#### [Material for the task]

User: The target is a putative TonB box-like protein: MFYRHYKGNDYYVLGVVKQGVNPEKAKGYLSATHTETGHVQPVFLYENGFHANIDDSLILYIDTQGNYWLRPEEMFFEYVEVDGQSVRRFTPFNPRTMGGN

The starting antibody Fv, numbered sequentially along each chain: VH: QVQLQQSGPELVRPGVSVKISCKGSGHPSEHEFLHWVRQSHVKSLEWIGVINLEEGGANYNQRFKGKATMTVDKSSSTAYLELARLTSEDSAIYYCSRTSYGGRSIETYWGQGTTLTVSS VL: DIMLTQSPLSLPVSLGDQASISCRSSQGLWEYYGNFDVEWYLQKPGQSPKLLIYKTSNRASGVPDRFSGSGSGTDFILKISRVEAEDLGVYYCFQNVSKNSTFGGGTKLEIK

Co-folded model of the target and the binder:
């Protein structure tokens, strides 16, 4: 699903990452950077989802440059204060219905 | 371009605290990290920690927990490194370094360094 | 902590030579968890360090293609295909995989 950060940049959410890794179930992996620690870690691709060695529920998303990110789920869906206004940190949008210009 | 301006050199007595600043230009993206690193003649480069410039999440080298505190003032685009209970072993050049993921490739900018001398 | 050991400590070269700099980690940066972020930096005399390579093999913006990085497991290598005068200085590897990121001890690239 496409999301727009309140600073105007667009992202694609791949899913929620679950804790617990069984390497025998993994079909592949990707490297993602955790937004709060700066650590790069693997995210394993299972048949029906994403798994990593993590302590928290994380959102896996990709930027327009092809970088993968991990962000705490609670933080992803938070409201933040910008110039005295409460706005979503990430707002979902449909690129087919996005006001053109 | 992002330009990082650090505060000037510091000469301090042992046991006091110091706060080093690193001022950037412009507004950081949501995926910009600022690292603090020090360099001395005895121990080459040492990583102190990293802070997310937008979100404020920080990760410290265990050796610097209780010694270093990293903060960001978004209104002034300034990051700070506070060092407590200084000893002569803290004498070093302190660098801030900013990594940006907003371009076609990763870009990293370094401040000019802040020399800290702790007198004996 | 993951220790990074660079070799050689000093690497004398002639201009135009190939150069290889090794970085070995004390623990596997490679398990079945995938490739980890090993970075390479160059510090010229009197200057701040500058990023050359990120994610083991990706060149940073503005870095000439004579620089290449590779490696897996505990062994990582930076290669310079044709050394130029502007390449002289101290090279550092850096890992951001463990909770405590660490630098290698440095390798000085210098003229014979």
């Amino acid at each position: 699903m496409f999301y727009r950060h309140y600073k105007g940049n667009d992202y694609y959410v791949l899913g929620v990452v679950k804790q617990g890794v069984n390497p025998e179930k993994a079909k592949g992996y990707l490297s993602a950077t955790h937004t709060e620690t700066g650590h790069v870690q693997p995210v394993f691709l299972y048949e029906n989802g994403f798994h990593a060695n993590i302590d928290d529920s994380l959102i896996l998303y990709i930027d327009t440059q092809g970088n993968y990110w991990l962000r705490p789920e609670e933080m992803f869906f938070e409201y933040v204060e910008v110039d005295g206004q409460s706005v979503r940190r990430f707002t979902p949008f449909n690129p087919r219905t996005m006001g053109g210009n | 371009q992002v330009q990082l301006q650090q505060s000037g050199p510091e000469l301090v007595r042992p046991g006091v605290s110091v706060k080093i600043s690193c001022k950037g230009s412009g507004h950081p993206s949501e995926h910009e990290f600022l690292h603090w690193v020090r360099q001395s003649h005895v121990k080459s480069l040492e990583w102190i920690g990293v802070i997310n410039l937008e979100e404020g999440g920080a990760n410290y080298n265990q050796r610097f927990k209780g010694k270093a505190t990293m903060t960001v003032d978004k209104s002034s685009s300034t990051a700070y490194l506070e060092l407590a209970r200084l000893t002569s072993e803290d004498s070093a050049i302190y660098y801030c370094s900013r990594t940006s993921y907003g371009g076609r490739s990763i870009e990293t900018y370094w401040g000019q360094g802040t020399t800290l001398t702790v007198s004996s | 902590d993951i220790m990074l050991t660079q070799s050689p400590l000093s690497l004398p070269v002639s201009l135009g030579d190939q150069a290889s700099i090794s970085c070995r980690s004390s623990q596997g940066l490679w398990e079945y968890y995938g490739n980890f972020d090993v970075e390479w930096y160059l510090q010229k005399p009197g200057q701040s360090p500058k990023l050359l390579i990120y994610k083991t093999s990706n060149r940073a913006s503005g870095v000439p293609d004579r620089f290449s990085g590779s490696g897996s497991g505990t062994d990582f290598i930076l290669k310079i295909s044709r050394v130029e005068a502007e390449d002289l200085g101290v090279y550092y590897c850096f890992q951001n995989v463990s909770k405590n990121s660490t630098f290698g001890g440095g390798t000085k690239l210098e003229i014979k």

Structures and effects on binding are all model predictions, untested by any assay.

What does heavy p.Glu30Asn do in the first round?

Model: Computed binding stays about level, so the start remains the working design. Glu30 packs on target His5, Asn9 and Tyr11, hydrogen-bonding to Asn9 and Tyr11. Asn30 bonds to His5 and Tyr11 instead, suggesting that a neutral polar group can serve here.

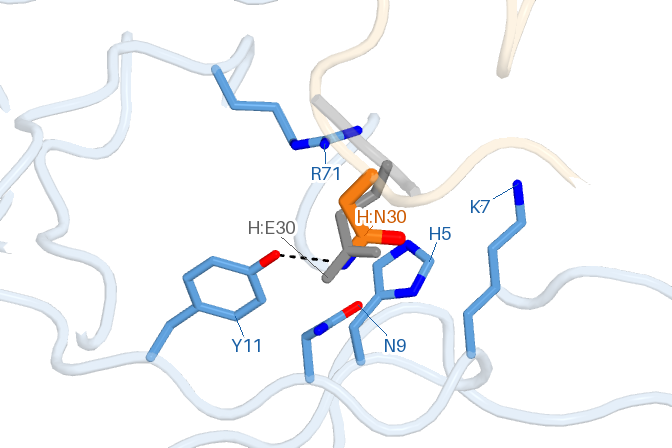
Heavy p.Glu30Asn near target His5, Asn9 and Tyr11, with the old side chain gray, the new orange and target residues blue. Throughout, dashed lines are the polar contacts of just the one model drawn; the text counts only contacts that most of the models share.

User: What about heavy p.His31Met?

#### [Problem statement]
Please set down only the lines from the one containing "What does heavy" through the end of the entries, exactly as they stand, both ends included and with no pictures.

#### [Output of the exercise]
What does heavy p.Glu30Asn do in the first round?

Model: Computed binding stays about level, so the start remains the working design. Glu30 packs on target His5, Asn9 and Tyr11, hydrogen-bonding to Asn9 and Tyr11. Asn30 bonds to His5 and Tyr11 instead, suggesting that a neutral polar group can serve here.

Heavy p.Glu30Asn near target His5, Asn9 and Tyr11, with the old side chain gray, the new orange and target residues blue. Throughout, dashed lines are the polar contacts of just the one model drawn; the text counts only contacts that most of the models share.

User: What about heavy p.His31Met?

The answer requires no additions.